──────── INPUT RECORDS

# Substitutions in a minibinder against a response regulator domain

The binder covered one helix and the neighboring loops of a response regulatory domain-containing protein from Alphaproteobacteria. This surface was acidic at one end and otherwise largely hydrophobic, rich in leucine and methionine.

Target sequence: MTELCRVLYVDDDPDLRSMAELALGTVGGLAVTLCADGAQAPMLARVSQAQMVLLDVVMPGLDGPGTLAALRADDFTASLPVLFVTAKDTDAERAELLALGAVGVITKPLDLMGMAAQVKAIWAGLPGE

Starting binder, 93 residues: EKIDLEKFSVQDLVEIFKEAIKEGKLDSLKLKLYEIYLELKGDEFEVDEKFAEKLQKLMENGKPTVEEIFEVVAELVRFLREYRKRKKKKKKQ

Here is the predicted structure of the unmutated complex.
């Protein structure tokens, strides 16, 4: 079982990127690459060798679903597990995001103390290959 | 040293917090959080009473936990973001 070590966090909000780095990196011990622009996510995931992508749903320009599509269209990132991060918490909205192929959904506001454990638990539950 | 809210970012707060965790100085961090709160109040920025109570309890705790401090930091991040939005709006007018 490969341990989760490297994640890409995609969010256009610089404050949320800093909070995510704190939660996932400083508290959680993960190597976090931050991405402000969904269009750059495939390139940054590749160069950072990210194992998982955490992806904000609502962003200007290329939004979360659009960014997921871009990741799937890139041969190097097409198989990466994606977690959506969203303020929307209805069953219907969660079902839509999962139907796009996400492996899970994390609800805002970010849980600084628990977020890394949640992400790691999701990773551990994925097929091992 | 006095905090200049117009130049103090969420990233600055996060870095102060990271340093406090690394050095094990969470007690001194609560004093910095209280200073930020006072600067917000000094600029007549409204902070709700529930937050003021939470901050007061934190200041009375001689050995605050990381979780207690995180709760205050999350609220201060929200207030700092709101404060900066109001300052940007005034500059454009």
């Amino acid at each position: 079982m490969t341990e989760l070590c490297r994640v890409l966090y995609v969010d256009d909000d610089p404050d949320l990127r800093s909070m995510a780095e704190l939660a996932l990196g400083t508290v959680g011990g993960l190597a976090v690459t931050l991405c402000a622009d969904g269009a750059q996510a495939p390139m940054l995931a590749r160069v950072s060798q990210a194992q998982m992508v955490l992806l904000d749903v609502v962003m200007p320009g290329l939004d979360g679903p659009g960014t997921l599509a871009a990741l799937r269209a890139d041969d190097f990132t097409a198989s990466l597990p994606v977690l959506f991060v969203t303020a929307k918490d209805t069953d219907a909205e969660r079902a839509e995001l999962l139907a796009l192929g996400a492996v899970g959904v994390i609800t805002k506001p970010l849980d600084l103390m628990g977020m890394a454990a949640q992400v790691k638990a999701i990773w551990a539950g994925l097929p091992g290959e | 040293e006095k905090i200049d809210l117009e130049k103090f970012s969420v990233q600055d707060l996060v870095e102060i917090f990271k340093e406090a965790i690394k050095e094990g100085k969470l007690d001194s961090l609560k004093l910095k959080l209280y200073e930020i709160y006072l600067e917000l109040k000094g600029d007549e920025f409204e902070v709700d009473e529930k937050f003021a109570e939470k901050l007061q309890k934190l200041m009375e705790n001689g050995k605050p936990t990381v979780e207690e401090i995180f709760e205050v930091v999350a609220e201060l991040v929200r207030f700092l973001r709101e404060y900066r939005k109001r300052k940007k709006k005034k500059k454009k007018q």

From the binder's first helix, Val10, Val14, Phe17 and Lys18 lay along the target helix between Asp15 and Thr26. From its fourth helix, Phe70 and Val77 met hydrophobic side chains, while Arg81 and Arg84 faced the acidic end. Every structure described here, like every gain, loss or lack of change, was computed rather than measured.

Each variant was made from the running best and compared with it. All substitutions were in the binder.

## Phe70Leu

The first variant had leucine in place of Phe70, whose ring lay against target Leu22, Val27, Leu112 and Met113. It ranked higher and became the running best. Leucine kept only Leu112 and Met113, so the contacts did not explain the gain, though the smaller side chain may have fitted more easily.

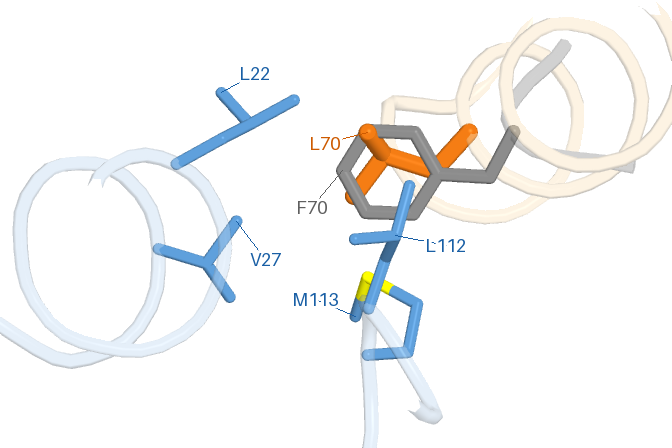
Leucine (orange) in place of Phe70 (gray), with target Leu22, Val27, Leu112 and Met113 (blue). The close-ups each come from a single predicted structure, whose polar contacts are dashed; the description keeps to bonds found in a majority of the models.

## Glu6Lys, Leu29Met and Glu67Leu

────────────────

• TASK TO CARRY OUT
Each entry shown above must be quoted exactly, with its pictures left out.

• YOUR RESPONSE
# Substitutions in a minibinder against a response regulator domain

The binder covered one helix and the neighboring loops of a response regulatory domain-containing protein from Alphaproteobacteria. This surface was acidic at one end and otherwise largely hydrophobic, rich in leucine and methionine.

Target sequence: MTELCRVLYVDDDPDLRSMAELALGTVGGLAVTLCADGAQAPMLARVSQAQMVLLDVVMPGLDGPGTLAALRADDFTASLPVLFVTAKDTDAERAELLALGAVGVITKPLDLMGMAAQVKAIWAGLPGE

Starting binder, 93 residues: EKIDLEKFSVQDLVEIFKEAIKEGKLDSLKLKLYEIYLELKGDEFEVDEKFAEKLQKLMENGKPTVEEIFEVVAELVRFLREYRKRKKKKKKQ

Here is the predicted structure of the unmutated complex.
């Protein structure tokens, strides 16, 4: 079982990127690459060798679903597990995001103390290959 | 040293917090959080009473936990973001 070590966090909000780095990196011990622009996510995931992508749903320009599509269209990132991060918490909205192929959904506001454990638990539950 | 809210970012707060965790100085961090709160109040920025109570309890705790401090930091991040939005709006007018 490969341990989760490297994640890409995609969010256009610089404050949320800093909070995510704190939660996932400083508290959680993960190597976090931050991405402000969904269009750059495939390139940054590749160069950072990210194992998982955490992806904000609502962003200007290329939004979360659009960014997921871009990741799937890139041969190097097409198989990466994606977690959506969203303020929307209805069953219907969660079902839509999962139907796009996400492996899970994390609800805002970010849980600084628990977020890394949640992400790691999701990773551990994925097929091992 | 006095905090200049117009130049103090969420990233600055996060870095102060990271340093406090690394050095094990969470007690001194609560004093910095209280200073930020006072600067917000000094600029007549409204902070709700529930937050003021939470901050007061934190200041009375001689050995605050990381979780207690995180709760205050999350609220201060929200207030700092709101404060900066109001300052940007005034500059454009």
């Amino acid at each position: 079982m490969t341990e989760l070590c490297r994640v890409l966090y995609v969010d256009d909000d610089p404050d949320l990127r800093s909070m995510a780095e704190l939660a996932l990196g400083t508290v959680g011990g993960l190597a976090v690459t931050l991405c402000a622009d969904g269009a750059q996510a495939p390139m940054l995931a590749r160069v950072s060798q990210a194992q998982m992508v955490l992806l904000d749903v609502v962003m200007p320009g290329l939004d979360g679903p659009g960014t997921l599509a871009a990741l799937r269209a890139d041969d190097f990132t097409a198989s990466l597990p994606v977690l959506f991060v969203t303020a929307k918490d209805t069953d219907a909205e969660r079902a839509e995001l999962l139907a796009l192929g996400a492996v899970g959904v994390i609800t805002k506001p970010l849980d600084l103390m628990g977020m890394a454990a949640q992400v790691k638990a999701i990773w551990a539950g994925l097929p091992g290959e | 040293e006095k905090i200049d809210l117009e130049k103090f970012s969420v990233q600055d707060l996060v870095e102060i917090f990271k340093e406090a965790i690394k050095e094990g100085k969470l007690d001194s961090l609560k004093l910095k959080l209280y200073e930020i709160y006072l600067e917000l109040k000094g600029d007549e920025f409204e902070v709700d009473e529930k937050f003021a109570e939470k901050l007061q309890k934190l200041m009375e705790n001689g050995k605050p936990t990381v979780e207690e401090i995180f709760e205050v930091v999350a609220e201060l991040v929200r207030f700092l973001r709101e404060y900066r939005k109001r300052k940007k709006k005034k500059k454009k007018q």

From the binder's first helix, Val10, Val14, Phe17 and Lys18 lay along the target helix between Asp15 and Thr26. From its fourth helix, Phe70 and Val77 met hydrophobic side chains, while Arg81 and Arg84 faced the acidic end. Every structure described here, like every gain, loss or lack of change, was computed rather than measured.

Each variant was made from the running best and compared with it. All substitutions were in the binder.

## Phe70Leu

The first variant had leucine in place of Phe70, whose ring lay against target Leu22, Val27, Leu112 and Met113. It ranked higher and became the running best. Leucine kept only Leu112 and Met113, so the contacts did not explain the gain, though the smaller side chain may have fitted more easily.

Leucine (orange) in place of Phe70 (gray), with target Leu22, Val27, Leu112 and Met113 (blue). The close-ups each come from a single predicted structure, whose polar contacts are dashed; the description keeps to bonds found in a majority of the models.

## Glu6Lys, Leu29Met and Glu67Leu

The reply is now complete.